Five Afghans dead in roadside bombing: police
Five people have been killed by a roadside bomb in a region of western Afghanistan under Taliban control, local police said Friday.
The incident happened in the province of Badghis on Thursday, provincial police chief Sayed Ahmad Sameh said, adding the dead were two women and three men.
They were travelling in a public mini-van when the bomb exploded in the Joi Ganj area, Sameh said.
"The Taliban rule that area and government forces can't go there because of planted mines," he said.
In western Farah province, which like Badghis is experiencing escalating violence as Taliban influence spreads to previously peaceful areas, three militants were killed by police in a shootout late Thursday, police said.
The gun battle followed an attempt by militants to kidnap a truck driver and seize his truck loaded with asphalt for road construction, said Ikramuddin Yawar, chief of police for western Afghanistan.
The shootout happened between the Bala Buluk and Dilaram districts, which have been blighted by heavy Taliban presence in recent months, he said.
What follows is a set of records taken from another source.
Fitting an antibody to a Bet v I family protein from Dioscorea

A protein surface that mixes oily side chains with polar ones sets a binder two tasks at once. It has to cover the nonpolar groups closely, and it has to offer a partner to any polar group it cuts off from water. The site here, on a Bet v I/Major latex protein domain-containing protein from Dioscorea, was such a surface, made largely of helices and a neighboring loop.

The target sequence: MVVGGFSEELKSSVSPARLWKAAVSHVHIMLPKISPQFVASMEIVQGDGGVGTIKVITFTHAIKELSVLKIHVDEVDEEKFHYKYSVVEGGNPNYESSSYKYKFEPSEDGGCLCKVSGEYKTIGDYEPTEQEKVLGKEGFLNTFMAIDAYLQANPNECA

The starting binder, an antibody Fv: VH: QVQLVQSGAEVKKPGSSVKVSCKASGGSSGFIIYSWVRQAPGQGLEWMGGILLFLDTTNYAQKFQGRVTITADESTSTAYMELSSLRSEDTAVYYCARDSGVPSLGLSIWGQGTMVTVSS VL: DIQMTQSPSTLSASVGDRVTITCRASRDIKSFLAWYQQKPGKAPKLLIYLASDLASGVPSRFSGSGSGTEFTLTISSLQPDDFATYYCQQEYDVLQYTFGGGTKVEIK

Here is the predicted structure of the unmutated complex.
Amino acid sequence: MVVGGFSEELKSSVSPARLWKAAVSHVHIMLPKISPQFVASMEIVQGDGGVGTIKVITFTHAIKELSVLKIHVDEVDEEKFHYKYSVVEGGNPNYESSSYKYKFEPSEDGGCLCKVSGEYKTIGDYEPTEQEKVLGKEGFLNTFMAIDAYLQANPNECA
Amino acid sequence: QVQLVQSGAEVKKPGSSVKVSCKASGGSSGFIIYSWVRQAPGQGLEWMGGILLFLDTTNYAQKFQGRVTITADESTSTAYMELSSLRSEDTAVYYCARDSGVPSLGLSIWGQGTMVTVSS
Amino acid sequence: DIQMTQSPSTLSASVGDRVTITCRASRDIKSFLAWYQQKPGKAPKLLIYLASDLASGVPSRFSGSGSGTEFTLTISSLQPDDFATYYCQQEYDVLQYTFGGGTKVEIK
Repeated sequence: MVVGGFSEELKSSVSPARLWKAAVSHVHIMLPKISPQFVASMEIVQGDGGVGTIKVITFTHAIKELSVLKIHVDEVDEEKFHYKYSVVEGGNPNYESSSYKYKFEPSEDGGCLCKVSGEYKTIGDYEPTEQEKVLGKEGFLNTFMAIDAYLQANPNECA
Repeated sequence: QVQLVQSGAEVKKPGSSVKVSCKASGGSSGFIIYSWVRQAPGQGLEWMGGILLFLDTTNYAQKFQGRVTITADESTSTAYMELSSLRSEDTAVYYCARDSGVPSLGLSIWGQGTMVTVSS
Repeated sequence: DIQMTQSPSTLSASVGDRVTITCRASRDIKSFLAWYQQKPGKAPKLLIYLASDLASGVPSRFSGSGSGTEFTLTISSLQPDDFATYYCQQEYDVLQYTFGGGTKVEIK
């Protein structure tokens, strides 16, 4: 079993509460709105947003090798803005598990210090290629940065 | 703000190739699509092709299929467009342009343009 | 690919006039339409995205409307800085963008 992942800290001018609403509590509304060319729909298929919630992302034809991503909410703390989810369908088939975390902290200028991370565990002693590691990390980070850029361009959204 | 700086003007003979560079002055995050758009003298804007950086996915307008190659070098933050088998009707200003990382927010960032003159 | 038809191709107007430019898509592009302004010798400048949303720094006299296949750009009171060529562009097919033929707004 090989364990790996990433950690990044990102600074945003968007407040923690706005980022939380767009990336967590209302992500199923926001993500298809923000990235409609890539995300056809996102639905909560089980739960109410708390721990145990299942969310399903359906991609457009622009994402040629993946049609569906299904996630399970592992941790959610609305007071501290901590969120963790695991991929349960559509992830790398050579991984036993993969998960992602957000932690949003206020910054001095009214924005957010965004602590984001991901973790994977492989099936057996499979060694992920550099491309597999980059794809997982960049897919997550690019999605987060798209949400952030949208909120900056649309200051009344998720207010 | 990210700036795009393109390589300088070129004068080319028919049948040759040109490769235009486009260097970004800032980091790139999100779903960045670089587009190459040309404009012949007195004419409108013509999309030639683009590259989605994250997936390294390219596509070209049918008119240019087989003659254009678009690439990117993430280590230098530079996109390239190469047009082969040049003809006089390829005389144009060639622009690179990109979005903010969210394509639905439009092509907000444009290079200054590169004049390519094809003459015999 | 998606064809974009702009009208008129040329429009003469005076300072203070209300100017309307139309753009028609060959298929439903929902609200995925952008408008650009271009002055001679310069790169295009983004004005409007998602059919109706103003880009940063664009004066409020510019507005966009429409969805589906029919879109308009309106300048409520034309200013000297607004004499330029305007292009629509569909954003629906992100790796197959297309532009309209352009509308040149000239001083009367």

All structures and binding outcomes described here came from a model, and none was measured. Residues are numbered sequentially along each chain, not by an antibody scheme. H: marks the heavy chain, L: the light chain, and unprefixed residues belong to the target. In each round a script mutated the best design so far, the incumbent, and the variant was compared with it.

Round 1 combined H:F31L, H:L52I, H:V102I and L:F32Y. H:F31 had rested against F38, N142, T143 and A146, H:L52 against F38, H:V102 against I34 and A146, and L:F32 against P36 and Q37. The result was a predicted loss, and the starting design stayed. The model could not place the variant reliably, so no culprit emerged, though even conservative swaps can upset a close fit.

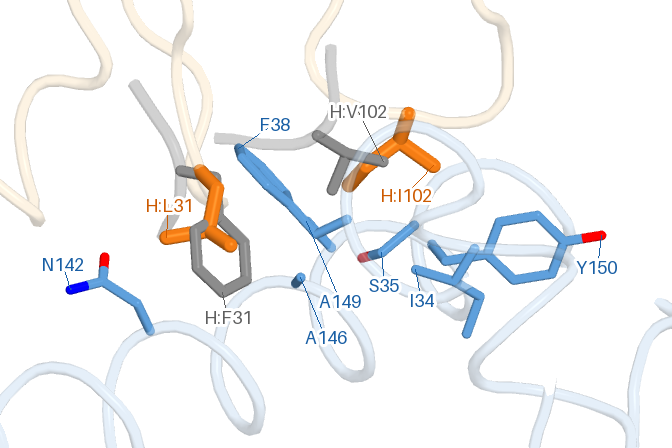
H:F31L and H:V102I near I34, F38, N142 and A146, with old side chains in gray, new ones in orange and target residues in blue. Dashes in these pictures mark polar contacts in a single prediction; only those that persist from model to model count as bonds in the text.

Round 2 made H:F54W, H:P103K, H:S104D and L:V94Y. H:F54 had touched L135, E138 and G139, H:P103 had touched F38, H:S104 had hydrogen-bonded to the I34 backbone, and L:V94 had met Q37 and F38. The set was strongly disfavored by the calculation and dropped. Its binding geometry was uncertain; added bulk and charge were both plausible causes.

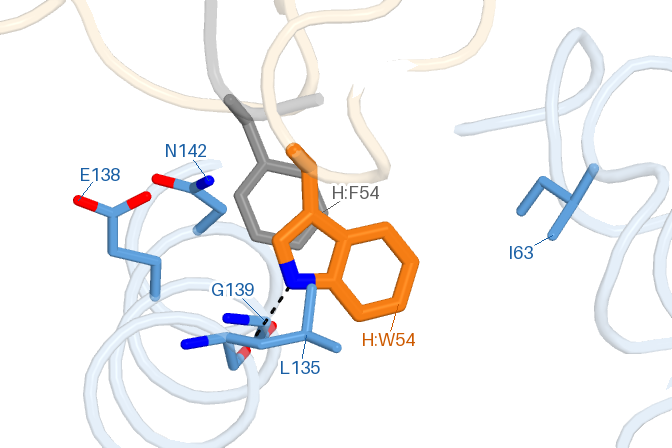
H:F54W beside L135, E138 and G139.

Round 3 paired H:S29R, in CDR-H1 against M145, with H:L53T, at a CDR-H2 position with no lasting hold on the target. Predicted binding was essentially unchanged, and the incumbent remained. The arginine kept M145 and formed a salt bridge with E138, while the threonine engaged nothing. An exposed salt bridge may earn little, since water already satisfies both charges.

The Taliban are spreading across the country, Western military intelligence officials say, and the effectiveness of their tactics, which include suicide attacks and remote-controlled roadside bombings, is growing.
These attacks are claiming an increasing number of civilian victims -- many more than government forces -- though Taliban propaganda often successfully turns the blame on international troops fighting for their eradication.
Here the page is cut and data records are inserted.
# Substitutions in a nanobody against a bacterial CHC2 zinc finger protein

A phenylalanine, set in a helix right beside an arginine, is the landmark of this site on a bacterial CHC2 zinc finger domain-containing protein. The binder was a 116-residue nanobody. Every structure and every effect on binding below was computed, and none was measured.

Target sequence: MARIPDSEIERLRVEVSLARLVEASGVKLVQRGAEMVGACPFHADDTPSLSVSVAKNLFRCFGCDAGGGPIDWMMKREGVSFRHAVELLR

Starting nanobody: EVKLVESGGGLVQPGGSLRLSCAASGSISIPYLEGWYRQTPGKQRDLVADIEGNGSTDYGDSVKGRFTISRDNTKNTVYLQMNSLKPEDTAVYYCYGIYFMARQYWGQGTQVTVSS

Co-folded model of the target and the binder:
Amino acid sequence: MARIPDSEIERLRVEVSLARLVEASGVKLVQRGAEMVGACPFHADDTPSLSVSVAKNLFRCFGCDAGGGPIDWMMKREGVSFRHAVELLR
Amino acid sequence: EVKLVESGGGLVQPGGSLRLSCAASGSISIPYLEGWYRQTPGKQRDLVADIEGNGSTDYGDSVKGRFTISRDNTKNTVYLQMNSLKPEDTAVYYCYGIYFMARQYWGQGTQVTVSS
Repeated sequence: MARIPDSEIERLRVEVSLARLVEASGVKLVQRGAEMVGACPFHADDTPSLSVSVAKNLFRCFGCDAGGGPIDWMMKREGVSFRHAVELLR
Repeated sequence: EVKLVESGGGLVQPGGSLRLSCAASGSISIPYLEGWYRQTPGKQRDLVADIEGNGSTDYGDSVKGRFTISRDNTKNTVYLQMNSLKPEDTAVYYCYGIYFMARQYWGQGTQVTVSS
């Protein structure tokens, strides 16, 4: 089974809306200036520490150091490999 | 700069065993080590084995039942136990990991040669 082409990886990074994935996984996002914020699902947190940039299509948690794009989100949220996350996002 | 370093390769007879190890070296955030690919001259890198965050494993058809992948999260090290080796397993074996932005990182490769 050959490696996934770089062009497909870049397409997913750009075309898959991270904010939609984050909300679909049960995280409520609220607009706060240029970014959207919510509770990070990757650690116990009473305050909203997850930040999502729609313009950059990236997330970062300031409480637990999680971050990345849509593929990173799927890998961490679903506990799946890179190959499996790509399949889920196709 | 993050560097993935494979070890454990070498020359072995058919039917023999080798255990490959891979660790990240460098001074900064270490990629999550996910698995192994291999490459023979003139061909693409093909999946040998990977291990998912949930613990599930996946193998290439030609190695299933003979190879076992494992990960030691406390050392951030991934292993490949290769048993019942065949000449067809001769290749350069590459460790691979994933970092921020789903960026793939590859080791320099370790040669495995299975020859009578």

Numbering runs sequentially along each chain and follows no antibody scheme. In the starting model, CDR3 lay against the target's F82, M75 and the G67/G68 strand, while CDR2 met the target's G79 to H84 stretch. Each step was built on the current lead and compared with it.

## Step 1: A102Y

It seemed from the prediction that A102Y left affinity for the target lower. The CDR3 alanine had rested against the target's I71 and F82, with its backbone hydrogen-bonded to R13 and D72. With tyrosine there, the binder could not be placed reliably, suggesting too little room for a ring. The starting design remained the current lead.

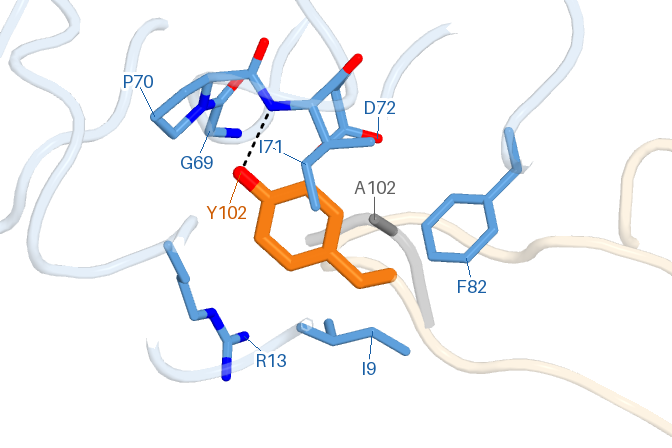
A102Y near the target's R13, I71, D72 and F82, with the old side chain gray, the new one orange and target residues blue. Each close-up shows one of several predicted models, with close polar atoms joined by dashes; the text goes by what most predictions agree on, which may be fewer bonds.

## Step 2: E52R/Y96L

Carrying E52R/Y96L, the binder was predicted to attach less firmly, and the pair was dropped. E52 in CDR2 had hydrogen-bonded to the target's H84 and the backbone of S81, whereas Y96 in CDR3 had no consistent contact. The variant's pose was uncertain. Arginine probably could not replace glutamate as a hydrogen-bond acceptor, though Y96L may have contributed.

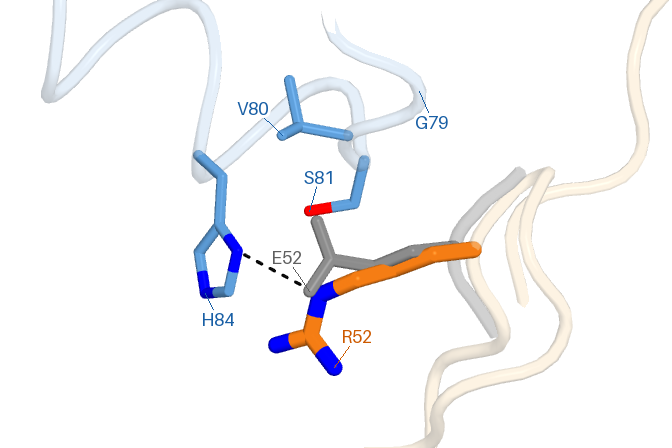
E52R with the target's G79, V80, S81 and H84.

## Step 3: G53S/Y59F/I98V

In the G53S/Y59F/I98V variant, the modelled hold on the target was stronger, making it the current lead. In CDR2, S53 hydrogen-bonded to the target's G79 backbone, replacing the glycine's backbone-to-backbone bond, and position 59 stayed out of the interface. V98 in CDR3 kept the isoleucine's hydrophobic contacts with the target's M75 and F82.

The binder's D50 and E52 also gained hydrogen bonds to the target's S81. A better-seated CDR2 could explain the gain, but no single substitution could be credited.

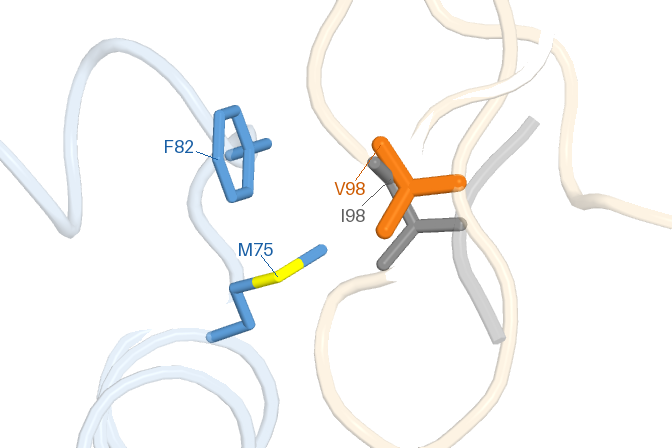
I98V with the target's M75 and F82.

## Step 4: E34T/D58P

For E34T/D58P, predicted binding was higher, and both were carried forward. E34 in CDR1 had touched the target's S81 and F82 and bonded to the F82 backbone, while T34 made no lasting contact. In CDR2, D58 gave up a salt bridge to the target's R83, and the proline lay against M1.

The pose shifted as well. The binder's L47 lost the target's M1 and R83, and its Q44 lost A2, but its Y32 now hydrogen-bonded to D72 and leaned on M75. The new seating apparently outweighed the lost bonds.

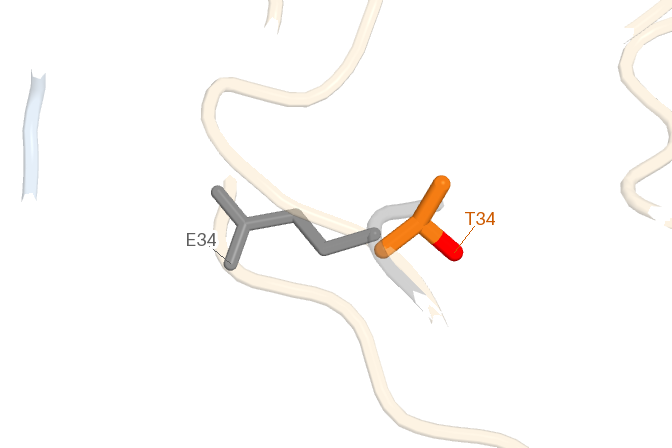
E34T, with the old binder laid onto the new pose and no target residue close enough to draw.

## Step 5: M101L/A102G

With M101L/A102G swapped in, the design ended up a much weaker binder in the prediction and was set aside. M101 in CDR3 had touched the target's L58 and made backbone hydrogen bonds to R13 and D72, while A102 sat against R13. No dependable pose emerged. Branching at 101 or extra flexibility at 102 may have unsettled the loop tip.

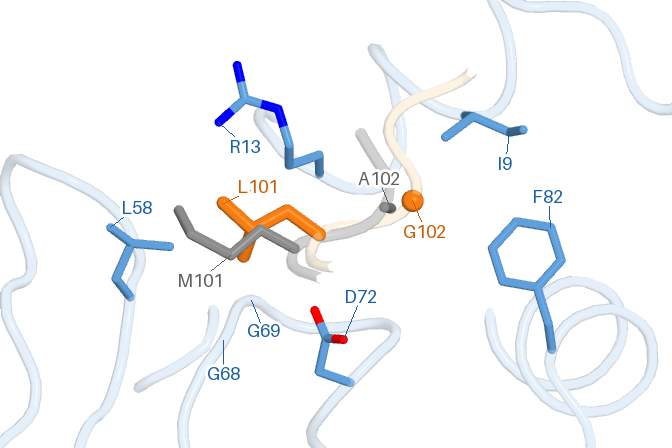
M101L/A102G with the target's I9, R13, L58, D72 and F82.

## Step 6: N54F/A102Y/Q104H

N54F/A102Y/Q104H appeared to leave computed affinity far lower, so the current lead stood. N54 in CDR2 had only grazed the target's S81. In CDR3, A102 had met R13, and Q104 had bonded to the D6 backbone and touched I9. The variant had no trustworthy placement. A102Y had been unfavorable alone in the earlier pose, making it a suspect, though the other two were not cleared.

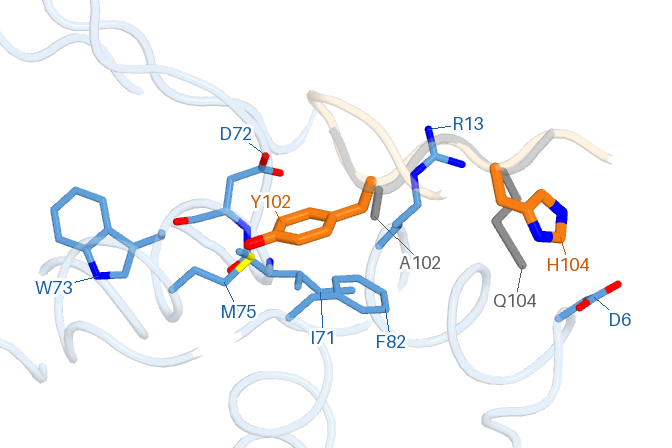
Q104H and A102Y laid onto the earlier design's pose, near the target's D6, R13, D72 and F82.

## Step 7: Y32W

Civilian deaths in Afghanistan rose more than 10 percent in the first 10 months of 2009, UN figures show.
The figures put civilian deaths in the Afghan war at 2,038 for the first 10 months of 2009, up from 1,838 for the same period a year earlier -- an increase of 10.8 percent.
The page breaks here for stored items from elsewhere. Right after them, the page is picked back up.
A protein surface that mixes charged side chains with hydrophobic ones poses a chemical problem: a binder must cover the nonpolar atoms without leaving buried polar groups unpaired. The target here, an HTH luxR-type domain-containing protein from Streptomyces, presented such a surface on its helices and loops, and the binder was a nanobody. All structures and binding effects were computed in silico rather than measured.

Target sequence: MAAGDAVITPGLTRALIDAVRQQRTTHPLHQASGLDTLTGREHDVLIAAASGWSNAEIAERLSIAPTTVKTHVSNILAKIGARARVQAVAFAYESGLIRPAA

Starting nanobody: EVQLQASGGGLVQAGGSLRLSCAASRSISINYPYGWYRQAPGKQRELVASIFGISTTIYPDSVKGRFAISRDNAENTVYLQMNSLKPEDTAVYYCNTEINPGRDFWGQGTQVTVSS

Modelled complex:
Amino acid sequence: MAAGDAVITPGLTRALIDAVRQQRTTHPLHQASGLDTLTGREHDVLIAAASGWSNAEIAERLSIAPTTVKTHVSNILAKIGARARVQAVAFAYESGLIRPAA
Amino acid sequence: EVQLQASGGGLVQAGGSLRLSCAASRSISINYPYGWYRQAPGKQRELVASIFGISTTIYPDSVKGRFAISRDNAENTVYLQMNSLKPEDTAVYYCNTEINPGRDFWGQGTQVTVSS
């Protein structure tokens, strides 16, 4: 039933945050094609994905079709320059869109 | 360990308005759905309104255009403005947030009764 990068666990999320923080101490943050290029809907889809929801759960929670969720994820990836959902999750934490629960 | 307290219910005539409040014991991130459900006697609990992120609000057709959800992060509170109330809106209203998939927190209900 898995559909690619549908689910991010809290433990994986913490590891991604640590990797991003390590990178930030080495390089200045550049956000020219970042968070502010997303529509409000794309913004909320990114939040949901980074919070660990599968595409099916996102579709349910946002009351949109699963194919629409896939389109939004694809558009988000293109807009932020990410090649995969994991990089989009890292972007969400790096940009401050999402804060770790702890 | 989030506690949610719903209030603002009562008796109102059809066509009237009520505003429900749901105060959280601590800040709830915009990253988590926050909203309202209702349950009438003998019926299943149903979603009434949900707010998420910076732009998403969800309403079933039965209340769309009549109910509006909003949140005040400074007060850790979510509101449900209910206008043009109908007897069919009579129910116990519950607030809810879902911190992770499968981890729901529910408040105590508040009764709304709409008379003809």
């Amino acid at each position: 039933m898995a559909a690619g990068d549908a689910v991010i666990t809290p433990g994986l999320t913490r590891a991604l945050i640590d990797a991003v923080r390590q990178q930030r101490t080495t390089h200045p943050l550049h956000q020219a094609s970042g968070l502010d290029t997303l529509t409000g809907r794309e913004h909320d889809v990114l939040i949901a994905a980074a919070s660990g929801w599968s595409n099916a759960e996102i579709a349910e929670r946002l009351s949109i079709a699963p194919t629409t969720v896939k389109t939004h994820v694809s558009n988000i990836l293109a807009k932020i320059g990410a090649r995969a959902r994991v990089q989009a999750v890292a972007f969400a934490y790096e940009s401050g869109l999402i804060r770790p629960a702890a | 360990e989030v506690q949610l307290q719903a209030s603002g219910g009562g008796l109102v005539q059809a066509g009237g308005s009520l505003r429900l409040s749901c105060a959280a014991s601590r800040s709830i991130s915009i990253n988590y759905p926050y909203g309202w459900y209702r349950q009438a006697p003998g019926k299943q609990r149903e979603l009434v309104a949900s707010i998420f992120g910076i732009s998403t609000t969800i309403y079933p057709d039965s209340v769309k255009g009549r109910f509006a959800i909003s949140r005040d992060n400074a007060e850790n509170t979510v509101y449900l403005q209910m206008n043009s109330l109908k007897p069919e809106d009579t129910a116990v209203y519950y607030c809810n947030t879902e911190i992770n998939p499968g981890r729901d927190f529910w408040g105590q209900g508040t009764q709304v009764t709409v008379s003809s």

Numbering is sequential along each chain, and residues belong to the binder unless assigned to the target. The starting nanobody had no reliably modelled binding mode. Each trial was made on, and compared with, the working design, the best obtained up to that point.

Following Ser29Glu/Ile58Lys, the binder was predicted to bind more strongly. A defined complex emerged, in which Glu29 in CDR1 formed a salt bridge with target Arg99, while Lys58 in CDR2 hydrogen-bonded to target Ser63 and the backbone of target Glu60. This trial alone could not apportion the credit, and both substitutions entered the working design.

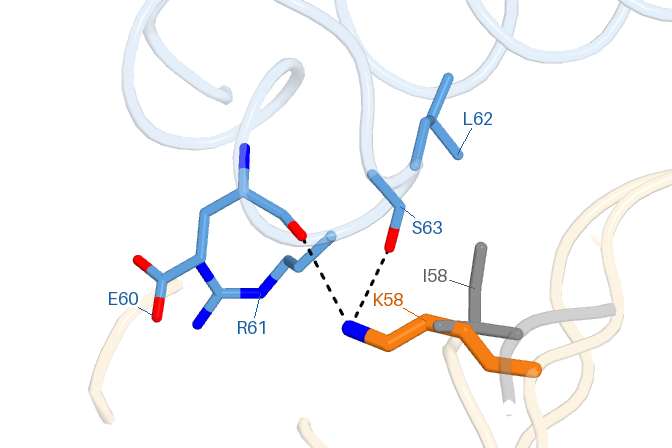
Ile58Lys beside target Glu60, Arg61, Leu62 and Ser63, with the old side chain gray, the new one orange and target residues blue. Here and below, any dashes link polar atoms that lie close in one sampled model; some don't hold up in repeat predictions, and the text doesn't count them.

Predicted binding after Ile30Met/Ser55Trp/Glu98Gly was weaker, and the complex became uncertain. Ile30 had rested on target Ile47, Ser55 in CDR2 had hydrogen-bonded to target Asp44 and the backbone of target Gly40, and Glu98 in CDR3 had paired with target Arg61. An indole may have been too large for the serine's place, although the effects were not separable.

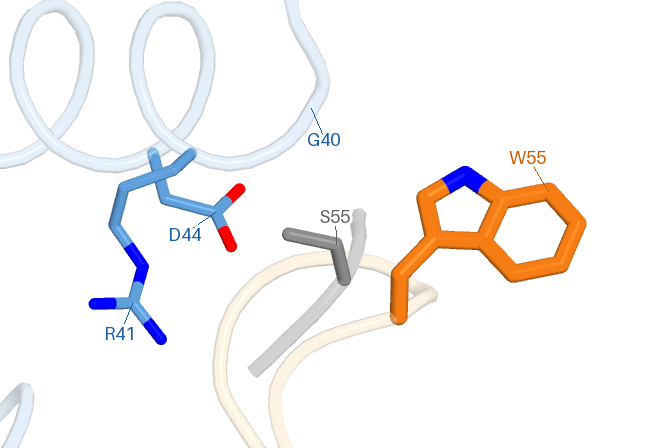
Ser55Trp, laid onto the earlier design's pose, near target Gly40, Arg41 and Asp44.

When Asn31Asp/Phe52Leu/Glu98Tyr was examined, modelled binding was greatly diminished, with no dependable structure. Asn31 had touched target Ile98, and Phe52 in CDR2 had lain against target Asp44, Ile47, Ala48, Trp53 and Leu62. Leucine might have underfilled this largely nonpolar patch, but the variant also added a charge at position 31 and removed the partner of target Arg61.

The UN calculations show the vast majority, or 1,404 civilians, were killed by insurgents.
Civilian casualties are a sensitive issue in Afghanistan, and earlier this week demonstrators took to the streets in three cities after ten civilians were allegedly killed by foreign forces in eastern Kunar province.
The international community deploys 113,000 troops to Afghanistan fighting the Taliban under US and NATO command. Another 40,000 soldiers are due to arrive over the course of this year.